● **Directions**
The required answer is a copy of each line in the entries below that includes "Advisor".

══ Data provided

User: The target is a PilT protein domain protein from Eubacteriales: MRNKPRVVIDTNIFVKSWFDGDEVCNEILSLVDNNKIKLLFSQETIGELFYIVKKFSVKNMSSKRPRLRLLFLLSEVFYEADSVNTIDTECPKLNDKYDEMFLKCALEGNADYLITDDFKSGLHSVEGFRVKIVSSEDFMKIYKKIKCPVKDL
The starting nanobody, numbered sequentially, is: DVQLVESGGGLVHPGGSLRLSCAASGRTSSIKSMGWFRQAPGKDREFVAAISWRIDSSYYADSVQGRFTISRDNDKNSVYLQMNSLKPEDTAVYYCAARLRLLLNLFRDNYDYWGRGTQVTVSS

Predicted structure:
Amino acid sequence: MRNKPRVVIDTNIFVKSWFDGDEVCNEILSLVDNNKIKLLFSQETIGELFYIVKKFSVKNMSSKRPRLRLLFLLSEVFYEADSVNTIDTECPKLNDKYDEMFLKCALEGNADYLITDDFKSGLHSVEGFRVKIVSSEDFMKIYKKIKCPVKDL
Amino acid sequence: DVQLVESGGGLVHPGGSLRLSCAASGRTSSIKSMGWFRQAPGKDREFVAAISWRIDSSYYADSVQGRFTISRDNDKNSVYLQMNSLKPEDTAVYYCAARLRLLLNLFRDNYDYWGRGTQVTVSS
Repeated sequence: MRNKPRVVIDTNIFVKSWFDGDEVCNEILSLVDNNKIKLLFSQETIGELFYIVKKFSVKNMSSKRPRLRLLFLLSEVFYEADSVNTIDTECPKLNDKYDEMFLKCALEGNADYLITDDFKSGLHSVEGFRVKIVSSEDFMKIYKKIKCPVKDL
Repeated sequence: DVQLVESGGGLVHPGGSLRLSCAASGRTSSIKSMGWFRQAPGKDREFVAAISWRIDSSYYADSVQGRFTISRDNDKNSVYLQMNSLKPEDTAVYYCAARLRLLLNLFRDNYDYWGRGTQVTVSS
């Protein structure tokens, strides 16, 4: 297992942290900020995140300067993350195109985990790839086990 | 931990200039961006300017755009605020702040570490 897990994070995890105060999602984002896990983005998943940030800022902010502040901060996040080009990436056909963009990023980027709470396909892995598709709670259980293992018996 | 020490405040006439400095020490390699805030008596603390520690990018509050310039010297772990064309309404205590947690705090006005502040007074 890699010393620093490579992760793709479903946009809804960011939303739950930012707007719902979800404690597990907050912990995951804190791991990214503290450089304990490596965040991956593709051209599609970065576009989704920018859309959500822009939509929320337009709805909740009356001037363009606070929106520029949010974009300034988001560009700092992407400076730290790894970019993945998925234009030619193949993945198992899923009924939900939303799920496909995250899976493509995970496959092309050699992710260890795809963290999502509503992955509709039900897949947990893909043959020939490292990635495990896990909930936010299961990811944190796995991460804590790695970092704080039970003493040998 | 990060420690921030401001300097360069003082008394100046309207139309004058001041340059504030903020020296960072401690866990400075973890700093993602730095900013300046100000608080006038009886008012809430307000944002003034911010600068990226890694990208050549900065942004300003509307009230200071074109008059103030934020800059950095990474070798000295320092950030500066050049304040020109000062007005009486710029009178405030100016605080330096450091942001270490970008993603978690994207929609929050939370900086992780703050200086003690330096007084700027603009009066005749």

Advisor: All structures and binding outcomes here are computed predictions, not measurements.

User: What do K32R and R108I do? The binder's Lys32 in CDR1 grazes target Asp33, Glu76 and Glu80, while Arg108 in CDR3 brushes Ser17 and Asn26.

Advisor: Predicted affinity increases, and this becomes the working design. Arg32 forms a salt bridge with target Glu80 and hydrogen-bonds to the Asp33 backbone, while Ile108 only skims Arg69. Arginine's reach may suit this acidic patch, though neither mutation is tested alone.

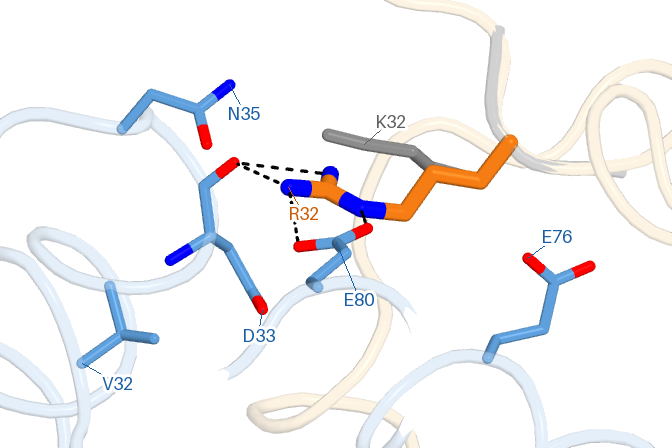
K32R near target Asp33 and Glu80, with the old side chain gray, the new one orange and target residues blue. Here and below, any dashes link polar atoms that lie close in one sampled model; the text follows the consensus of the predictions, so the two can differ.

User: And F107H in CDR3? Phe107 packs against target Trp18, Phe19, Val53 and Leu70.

════

● **Response box**
Advisor: All structures and binding outcomes here are computed predictions, not measurements.
Advisor: Predicted affinity increases, and this becomes the working design. Arg32 forms a salt bridge with target Glu80 and hydrogen-bonds to the Asp33 backbone, while Ile108 only skims Arg69. Arginine's reach may suit this acidic patch, though neither mutation is tested alone.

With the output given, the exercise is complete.